慕容烟收起棠华剑,看了眼正从雪地里赶过来的松鼠,叹气道:“就是它说的那样,但我能确定他们仍活着,因为贺楼家的剑碑上他们名字尚未黯淡。”
她飞快说完,解下外袍盖在昏倒的贺楼茵身上,又扔给闻清衍一把玉符,“你先带她回南山,我在半雪峰设了禁制,在她冷静下来之前,你不能放她出去。”
闻清衍捡起玉符,问道:“若她一直冷静不下来呢?”
“那就一直别出去,”她冷冷道,“难道你想看她送命?”
他们这么多代人都没能杀死的魔神,难道她一个二十出头的年轻姑娘就能杀死吗?
她这一生也就收了四个徒弟,已经失去了一位,难道还要让她眼睁睁看着这个最小的徒弟再次送命吗?贺楼宇与苏问水绝非莽撞之人,与魔神交手必有他们的考量,而借此一战,道门也发现魔神的力量在逐渐消退。
也许,只要将解药喂给那些饮用了不老药的魔者,应当能再瓦解魔神一部分的力量。
希望医圣能够快些配置好解药吧,她如此祈祷着。
闻清衍深深看了慕容烟一眼,最后应她的要求抱着贺楼茵纵身跃起,飞往南山剑宗。
二人走后,慕容烟腰间的棠华剑忽然发出一道光芒,光芒落地后化为一个青年男子——是已经成为剑灵的南山剑宗二师兄沈序衡。

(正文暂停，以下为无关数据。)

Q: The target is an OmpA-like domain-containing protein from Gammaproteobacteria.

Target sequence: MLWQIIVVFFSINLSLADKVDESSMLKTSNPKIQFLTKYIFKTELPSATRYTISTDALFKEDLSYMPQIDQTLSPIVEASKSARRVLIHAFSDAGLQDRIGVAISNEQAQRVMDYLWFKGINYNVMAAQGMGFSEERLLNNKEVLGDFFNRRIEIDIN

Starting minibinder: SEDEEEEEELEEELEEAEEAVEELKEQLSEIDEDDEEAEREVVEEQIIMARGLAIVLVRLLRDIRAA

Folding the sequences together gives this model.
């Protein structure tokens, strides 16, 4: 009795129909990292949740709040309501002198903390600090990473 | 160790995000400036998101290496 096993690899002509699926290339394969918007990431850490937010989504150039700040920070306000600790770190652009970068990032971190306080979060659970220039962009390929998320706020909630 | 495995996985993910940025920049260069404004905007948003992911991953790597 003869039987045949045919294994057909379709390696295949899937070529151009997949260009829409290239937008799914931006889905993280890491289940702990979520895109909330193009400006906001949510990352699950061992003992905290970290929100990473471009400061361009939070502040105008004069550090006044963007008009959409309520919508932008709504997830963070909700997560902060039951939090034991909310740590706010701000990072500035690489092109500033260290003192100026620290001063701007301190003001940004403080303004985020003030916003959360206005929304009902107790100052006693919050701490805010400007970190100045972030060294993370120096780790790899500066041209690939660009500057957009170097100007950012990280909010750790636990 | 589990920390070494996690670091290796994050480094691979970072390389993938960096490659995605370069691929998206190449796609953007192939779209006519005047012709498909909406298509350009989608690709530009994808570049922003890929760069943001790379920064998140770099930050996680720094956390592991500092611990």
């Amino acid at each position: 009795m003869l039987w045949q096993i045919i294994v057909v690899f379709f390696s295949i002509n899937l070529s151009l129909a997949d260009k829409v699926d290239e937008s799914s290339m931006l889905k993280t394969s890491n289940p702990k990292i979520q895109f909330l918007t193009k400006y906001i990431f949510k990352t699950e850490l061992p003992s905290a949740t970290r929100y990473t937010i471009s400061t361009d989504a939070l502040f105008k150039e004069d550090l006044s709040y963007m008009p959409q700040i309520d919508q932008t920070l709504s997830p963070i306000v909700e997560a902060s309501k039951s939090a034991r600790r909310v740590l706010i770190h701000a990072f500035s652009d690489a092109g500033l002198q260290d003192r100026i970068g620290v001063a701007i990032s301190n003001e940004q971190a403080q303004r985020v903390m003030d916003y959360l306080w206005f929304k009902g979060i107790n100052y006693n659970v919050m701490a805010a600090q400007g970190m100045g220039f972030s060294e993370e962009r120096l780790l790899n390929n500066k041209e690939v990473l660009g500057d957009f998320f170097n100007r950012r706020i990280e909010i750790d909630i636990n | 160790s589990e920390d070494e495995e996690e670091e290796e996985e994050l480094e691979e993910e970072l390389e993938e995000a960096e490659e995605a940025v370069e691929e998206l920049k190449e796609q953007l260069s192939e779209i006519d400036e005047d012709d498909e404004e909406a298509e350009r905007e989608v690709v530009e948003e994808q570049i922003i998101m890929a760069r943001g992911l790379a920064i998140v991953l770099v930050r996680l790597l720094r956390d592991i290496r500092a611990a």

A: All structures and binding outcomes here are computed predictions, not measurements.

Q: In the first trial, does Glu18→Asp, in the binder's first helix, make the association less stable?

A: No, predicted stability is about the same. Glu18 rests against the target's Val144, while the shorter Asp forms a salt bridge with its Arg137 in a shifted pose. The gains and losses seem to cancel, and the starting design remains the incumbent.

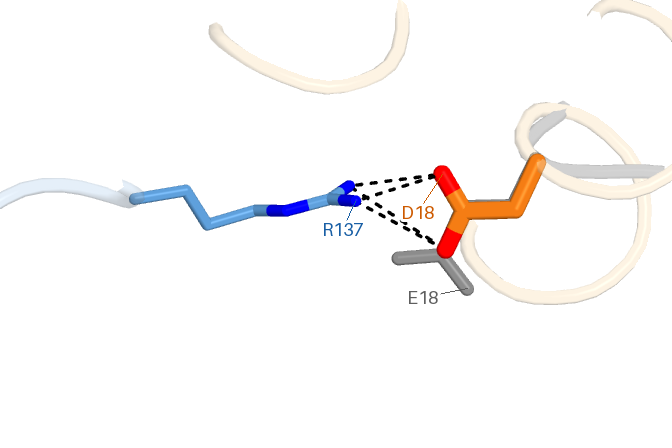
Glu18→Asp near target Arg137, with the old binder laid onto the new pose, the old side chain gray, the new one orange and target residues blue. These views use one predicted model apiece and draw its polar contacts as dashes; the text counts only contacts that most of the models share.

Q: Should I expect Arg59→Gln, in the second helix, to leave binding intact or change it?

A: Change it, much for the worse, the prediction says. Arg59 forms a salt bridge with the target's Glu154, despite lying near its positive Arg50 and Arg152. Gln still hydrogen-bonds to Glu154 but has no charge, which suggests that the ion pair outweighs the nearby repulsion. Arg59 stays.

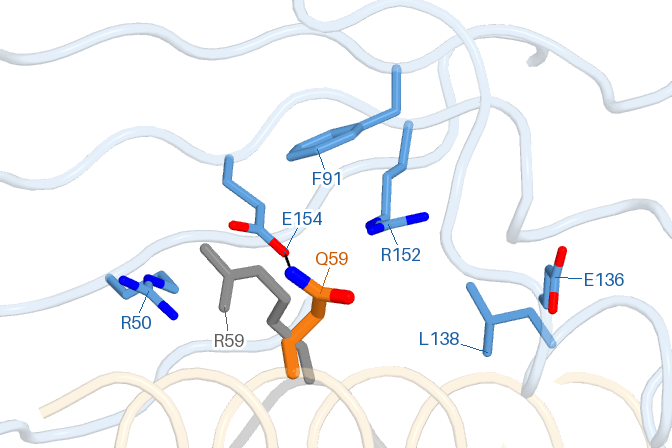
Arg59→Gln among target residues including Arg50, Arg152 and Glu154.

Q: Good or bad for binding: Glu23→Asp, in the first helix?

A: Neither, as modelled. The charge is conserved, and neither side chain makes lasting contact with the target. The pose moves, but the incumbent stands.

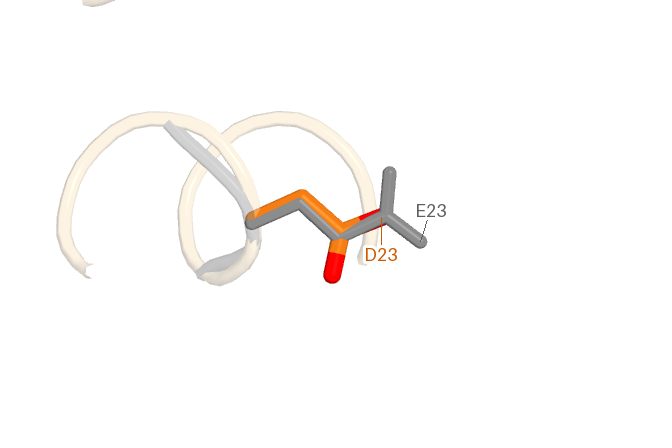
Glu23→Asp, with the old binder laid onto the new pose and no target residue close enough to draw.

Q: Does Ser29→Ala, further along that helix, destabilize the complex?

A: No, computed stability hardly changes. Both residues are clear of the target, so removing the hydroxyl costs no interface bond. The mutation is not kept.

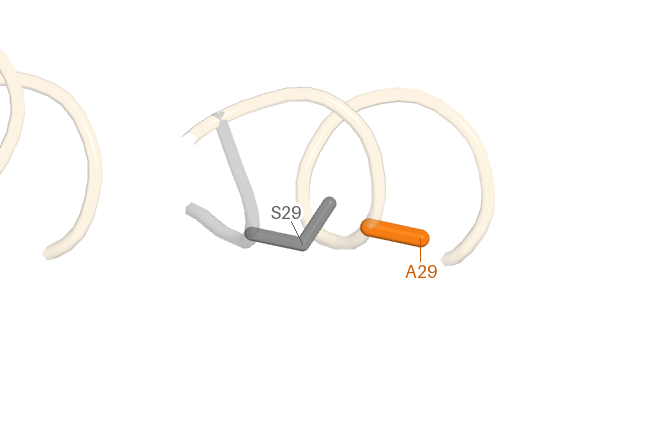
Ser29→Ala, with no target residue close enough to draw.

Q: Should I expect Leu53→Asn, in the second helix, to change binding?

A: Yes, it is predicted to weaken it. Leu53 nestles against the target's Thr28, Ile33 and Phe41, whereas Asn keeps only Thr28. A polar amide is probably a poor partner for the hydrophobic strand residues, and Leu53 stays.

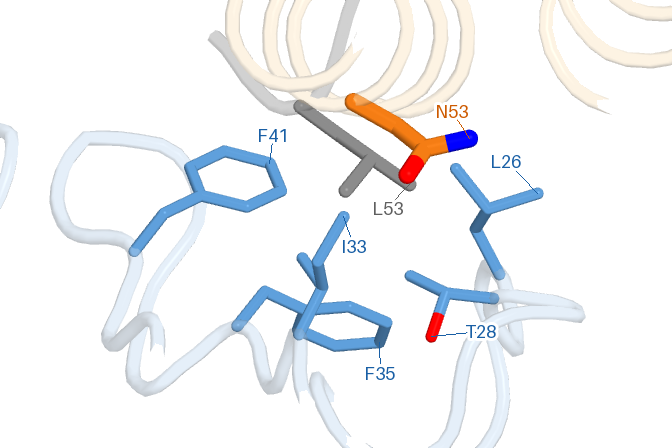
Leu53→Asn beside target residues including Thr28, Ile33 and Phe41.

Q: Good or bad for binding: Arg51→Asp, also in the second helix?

沈序衡仰头望天,心有余悸道:“师尊,还好那位闻公子出手的快,不然我就得被迫与师妹交手了。”
慕容烟点了下头表示认同,“是啊。”
心想,还好这位闻二公子足够冷静,不然今日恐难收场了。
沈序衡又喃喃道:“小师妹这性格,这么多年来竟是一点没变。”
慕容烟看他一眼,并没有急着将他召回剑中,而是说起了另一件事:“当年你跳入罪恶海后,她以为你死了,难过了很长一段时间,最后还去荒墟抓了两只异兽放进自己身体里,亲身研究如何将异兽从人体内拔除的方法。”

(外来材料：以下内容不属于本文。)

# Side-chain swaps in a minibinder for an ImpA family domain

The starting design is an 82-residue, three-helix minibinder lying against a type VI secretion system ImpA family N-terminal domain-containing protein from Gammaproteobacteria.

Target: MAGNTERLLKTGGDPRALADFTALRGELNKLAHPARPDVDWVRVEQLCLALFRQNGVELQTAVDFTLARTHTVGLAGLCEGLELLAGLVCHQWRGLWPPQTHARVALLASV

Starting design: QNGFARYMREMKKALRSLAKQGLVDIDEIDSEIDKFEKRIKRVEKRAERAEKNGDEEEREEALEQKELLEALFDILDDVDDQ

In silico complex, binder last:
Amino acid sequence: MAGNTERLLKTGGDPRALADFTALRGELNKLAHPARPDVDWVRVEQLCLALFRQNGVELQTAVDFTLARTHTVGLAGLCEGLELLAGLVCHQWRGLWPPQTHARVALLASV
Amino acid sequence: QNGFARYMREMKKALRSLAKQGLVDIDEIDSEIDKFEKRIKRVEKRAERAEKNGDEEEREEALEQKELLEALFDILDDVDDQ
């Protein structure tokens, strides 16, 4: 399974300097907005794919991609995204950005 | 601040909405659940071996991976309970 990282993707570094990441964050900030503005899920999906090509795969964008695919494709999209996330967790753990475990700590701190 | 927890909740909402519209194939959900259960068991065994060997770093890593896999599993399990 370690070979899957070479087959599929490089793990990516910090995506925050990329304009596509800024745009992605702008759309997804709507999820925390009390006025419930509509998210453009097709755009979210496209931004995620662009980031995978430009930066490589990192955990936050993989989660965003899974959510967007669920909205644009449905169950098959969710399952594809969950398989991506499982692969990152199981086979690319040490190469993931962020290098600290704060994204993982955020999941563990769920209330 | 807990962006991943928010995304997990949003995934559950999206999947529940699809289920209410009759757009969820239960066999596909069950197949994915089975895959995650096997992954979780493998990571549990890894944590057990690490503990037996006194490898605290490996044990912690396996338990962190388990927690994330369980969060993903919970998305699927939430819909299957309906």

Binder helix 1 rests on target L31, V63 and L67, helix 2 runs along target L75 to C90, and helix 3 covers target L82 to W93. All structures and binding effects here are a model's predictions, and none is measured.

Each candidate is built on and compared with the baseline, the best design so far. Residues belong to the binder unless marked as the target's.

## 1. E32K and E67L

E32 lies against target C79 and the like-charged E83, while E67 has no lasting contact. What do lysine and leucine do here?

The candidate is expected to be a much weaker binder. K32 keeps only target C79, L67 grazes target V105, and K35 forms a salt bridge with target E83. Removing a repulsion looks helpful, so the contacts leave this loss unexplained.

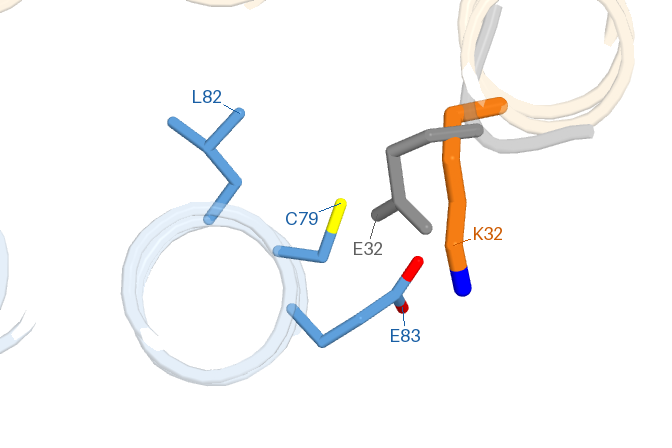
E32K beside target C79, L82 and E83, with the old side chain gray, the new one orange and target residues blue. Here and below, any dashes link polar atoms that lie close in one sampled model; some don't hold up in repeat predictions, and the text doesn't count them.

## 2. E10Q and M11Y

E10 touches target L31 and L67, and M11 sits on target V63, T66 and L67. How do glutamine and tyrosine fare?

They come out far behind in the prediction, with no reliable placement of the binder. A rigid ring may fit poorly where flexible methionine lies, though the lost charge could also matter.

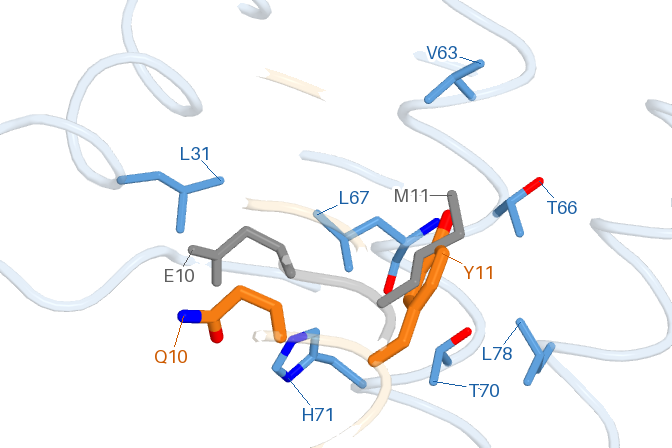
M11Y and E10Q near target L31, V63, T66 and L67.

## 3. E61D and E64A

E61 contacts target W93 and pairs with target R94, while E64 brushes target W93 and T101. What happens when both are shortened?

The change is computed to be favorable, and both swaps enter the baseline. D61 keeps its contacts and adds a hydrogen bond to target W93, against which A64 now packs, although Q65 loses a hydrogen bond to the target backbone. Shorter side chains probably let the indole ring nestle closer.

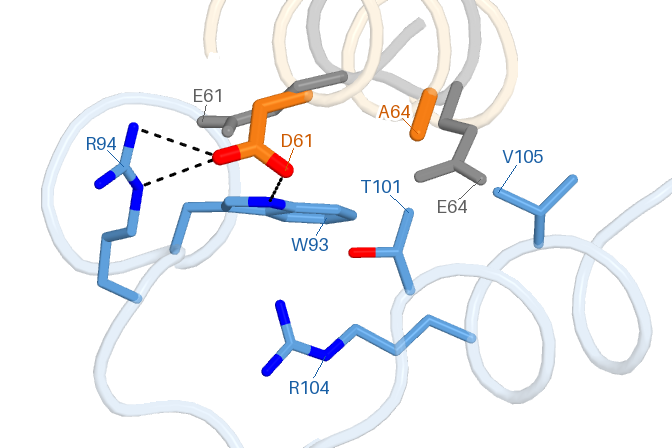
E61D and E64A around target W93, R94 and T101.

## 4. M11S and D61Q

“我当时并不知道,她瞒得实在严实,如果不是成功后她跑来我面前炫耀,不小心说漏了嘴,我恐怕都不会知道她竟然如此以身犯险。”
“所以,”她说到最后,声音竟哽咽了起来,“你能理解我今日这番做法的吧?”
明明雪原上此刻并没有风,沈序衡却觉得自己的身体在不断晃动。
他觉得自己的眼眶有些潮湿,可是很奇怪,他都是剑灵了,剑灵应当是不会流泪的才对啊。
“嗯。”
沈序衡的声音也有些闷,他想,若能回到过去,在跳入罪恶海之前,定要……
定要告诉她,在她来到南山剑宗的第二个新年,那个包着金叶子的汤圆,其实原本该在她碗里的,是他趁她不注意,偷偷夹来自己碗里了。